Practical first steps for PA janitorial operators

  • Conduct a Lockout/Tagout audit first. With 19 citations and $322,101 in penalties for NAICS 561720, 29 CFR 1910.147 is the highest-risk standard. Verify written LOTO procedures exist for every piece of equipment serviced (floor buffers, trash compactors, HVAC filters).
  • Establish a written Hazard Communication Program under 29 CFR 1910.1200. Maintain a complete SDS binder (or electronic equivalent) for every cleaning chemical. Label all secondary containers. Train employees at hire and whenever new chemicals are introduced.
  • Implement a Bloodborne Pathogens Exposure Control Plan per 29 CFR 1910.1030. Required for any janitor reasonably anticipated to contact blood or OPIM. Include annual training, hepatitis B vaccination offer, and sharps disposal procedures.
  • Use OSHA's free On-Site Consultation Program. Confidential, separate from enforcement, and prioritizes small businesses. Minor violations identified in consultation cannot be used as the basis for a citation.

Data sources: OSHA Frequently Cited Standards, NAICS 561720, Oct 2024–Sep 2025 · OSHA Penalties · DOL Civil Money Penalty Inflation Adjustments (2026) · PA DLI General Safety Law · OSHA PA Area Offices. Last reviewed: June 2026.

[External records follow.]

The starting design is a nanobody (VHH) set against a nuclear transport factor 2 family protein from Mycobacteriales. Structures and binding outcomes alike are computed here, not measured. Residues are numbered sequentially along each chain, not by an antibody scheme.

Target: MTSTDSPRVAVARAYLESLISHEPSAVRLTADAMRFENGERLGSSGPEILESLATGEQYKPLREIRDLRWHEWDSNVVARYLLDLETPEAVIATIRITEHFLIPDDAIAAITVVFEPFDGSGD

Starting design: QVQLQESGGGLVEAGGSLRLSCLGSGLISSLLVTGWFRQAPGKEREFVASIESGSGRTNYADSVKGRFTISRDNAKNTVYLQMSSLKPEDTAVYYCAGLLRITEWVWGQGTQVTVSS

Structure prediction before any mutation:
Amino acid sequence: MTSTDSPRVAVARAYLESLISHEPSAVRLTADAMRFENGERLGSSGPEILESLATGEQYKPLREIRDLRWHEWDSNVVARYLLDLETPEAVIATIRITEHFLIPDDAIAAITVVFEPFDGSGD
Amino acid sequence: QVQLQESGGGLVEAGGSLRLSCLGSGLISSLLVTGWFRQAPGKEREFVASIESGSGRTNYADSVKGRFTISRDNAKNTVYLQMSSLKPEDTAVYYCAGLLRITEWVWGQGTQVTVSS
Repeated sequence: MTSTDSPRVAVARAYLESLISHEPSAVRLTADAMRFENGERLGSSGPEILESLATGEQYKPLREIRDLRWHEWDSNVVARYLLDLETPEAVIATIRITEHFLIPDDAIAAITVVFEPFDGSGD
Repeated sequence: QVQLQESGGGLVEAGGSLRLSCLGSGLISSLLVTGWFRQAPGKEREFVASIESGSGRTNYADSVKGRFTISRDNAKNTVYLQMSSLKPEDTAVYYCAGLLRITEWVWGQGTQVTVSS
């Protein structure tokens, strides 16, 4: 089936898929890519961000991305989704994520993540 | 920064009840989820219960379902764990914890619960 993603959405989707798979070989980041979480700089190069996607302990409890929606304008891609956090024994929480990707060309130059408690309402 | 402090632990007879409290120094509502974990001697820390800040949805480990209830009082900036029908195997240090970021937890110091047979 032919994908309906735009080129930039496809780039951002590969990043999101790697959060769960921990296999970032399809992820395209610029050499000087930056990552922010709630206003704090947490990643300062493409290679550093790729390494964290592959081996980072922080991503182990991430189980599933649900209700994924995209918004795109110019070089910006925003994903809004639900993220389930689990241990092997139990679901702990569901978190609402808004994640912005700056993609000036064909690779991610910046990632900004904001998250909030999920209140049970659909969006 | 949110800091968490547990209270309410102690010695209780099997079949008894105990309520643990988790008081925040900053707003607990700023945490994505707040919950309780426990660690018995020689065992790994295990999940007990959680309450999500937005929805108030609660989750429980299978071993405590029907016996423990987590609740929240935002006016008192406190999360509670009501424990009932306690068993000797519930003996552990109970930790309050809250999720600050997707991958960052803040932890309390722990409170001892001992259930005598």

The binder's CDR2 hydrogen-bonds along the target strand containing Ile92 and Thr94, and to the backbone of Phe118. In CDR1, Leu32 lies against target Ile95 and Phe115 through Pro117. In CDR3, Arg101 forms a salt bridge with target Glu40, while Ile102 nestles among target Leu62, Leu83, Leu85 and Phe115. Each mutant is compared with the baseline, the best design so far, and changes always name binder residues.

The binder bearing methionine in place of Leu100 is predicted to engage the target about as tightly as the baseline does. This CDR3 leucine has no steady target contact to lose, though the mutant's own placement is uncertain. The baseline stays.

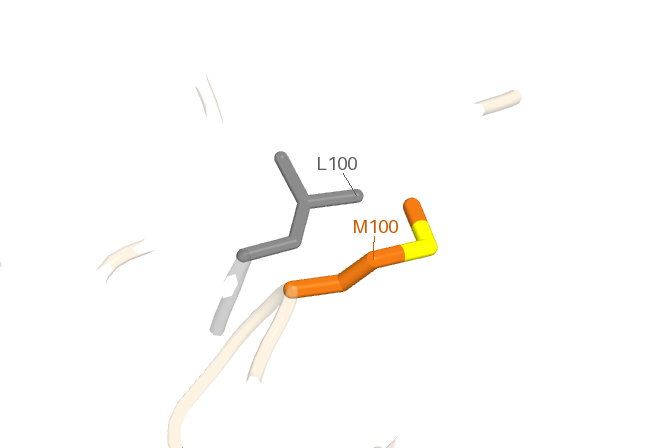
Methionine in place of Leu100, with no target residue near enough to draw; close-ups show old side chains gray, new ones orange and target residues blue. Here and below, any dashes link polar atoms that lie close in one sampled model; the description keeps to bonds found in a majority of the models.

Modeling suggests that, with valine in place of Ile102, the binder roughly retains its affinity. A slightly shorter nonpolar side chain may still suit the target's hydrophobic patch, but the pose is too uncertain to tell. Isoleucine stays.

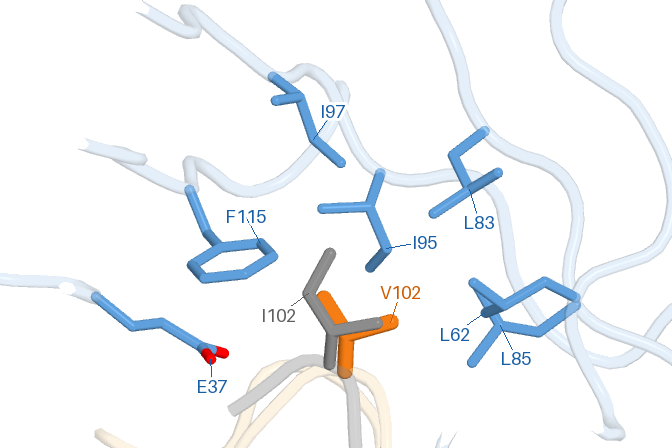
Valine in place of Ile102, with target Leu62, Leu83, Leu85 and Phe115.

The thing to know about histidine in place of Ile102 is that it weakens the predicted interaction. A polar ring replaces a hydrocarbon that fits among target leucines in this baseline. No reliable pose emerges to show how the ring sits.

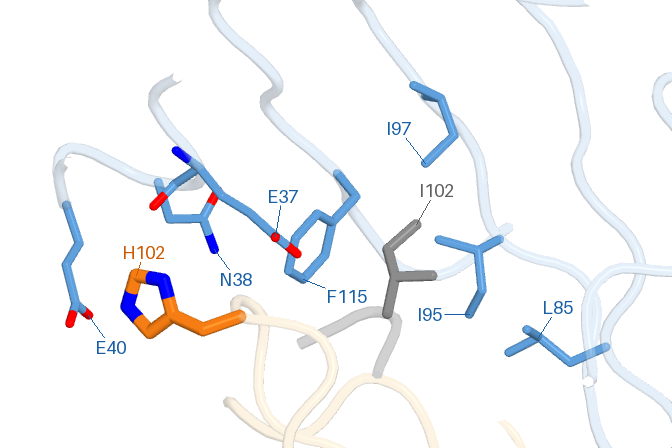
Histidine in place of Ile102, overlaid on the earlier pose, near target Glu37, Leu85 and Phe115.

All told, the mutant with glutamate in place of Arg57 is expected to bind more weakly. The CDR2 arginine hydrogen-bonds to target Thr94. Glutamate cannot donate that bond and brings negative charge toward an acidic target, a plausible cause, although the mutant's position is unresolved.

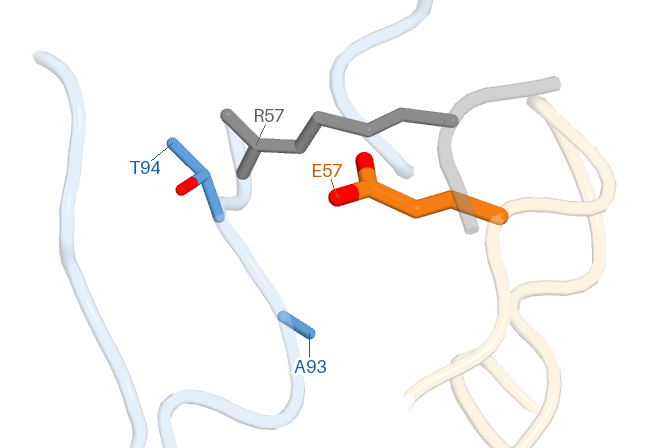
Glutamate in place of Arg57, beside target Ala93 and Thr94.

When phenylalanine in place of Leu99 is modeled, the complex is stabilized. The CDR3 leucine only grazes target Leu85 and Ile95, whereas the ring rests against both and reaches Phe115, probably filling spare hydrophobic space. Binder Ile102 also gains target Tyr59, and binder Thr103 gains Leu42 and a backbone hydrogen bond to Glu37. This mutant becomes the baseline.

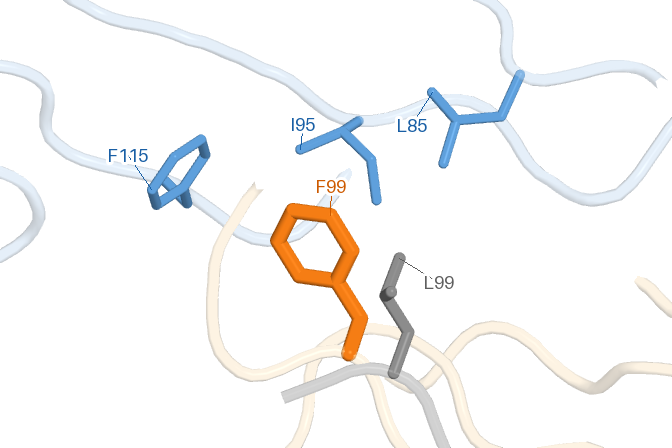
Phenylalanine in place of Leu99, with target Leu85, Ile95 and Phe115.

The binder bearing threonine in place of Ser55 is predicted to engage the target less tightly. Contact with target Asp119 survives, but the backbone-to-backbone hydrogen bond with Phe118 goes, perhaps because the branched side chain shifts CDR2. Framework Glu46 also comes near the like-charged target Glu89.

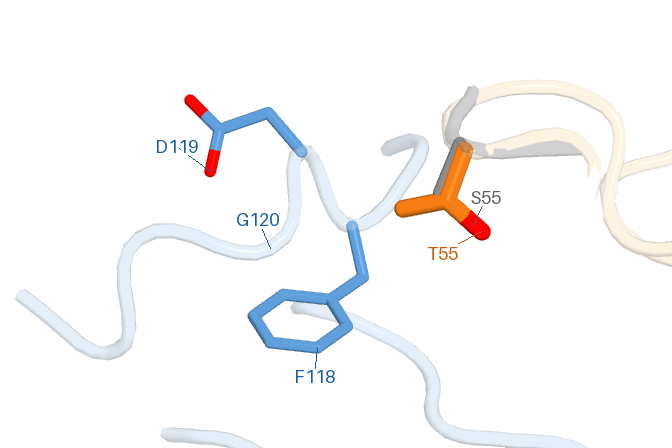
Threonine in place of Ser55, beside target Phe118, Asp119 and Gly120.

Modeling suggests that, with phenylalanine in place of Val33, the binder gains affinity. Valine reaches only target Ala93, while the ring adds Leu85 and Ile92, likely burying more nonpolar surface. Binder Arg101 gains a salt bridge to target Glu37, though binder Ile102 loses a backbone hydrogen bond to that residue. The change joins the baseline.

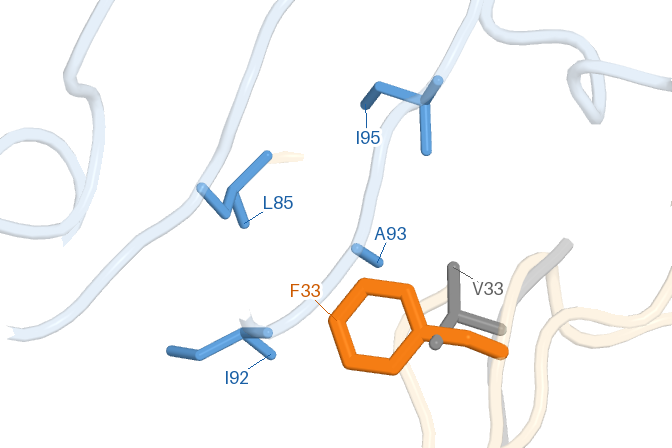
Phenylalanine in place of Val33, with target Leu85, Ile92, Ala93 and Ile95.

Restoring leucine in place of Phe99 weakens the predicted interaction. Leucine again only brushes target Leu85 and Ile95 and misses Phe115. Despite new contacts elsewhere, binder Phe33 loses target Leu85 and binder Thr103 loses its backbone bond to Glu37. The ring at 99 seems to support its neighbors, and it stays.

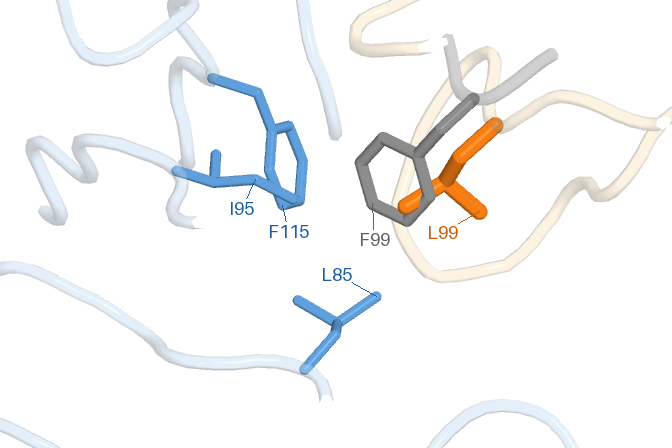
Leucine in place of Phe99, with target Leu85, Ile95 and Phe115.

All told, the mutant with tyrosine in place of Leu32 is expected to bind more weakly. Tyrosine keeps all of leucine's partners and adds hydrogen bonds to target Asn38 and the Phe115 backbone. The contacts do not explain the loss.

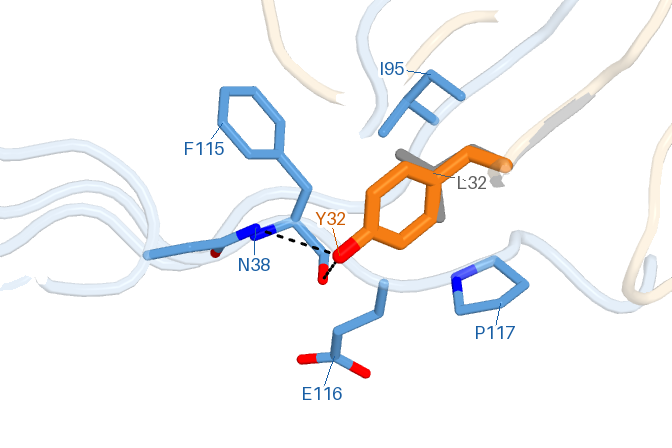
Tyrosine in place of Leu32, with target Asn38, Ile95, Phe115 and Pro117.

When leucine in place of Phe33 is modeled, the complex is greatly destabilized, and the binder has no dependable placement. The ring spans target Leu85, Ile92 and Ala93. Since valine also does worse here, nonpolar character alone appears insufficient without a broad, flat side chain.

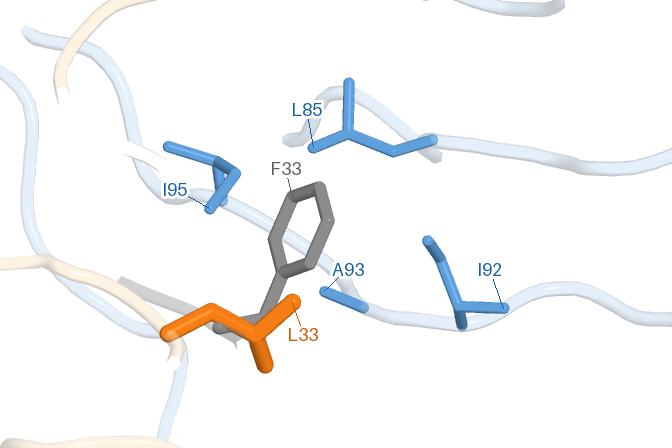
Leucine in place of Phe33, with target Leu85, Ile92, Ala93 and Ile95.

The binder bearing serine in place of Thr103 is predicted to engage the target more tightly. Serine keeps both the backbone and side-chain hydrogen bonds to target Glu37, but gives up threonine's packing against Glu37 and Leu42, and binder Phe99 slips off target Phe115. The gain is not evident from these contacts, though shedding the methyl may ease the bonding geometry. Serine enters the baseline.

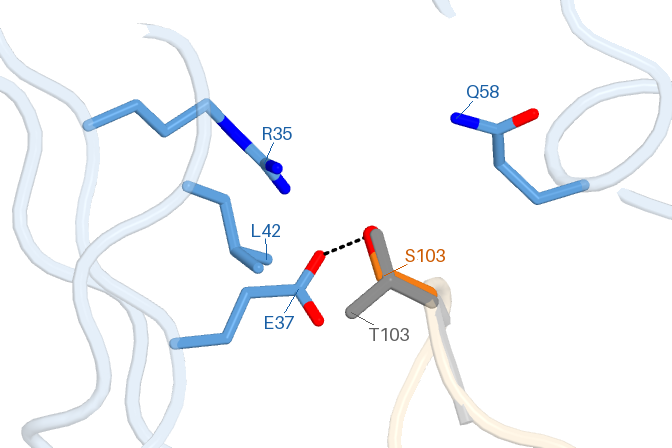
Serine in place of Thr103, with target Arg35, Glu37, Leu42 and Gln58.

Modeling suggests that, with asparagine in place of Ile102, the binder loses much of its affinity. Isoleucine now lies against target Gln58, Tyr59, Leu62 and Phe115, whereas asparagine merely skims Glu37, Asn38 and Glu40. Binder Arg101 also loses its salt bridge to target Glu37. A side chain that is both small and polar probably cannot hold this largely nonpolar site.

This page is informational only. It does not constitute legal advice, tax advice, or a professional compliance determination. Laws vary by state and locality, change over time, and apply differently depending on your specific facts and circumstances. Before taking any action with legal or business consequences, consult a licensed attorney or CPA qualified in your jurisdiction.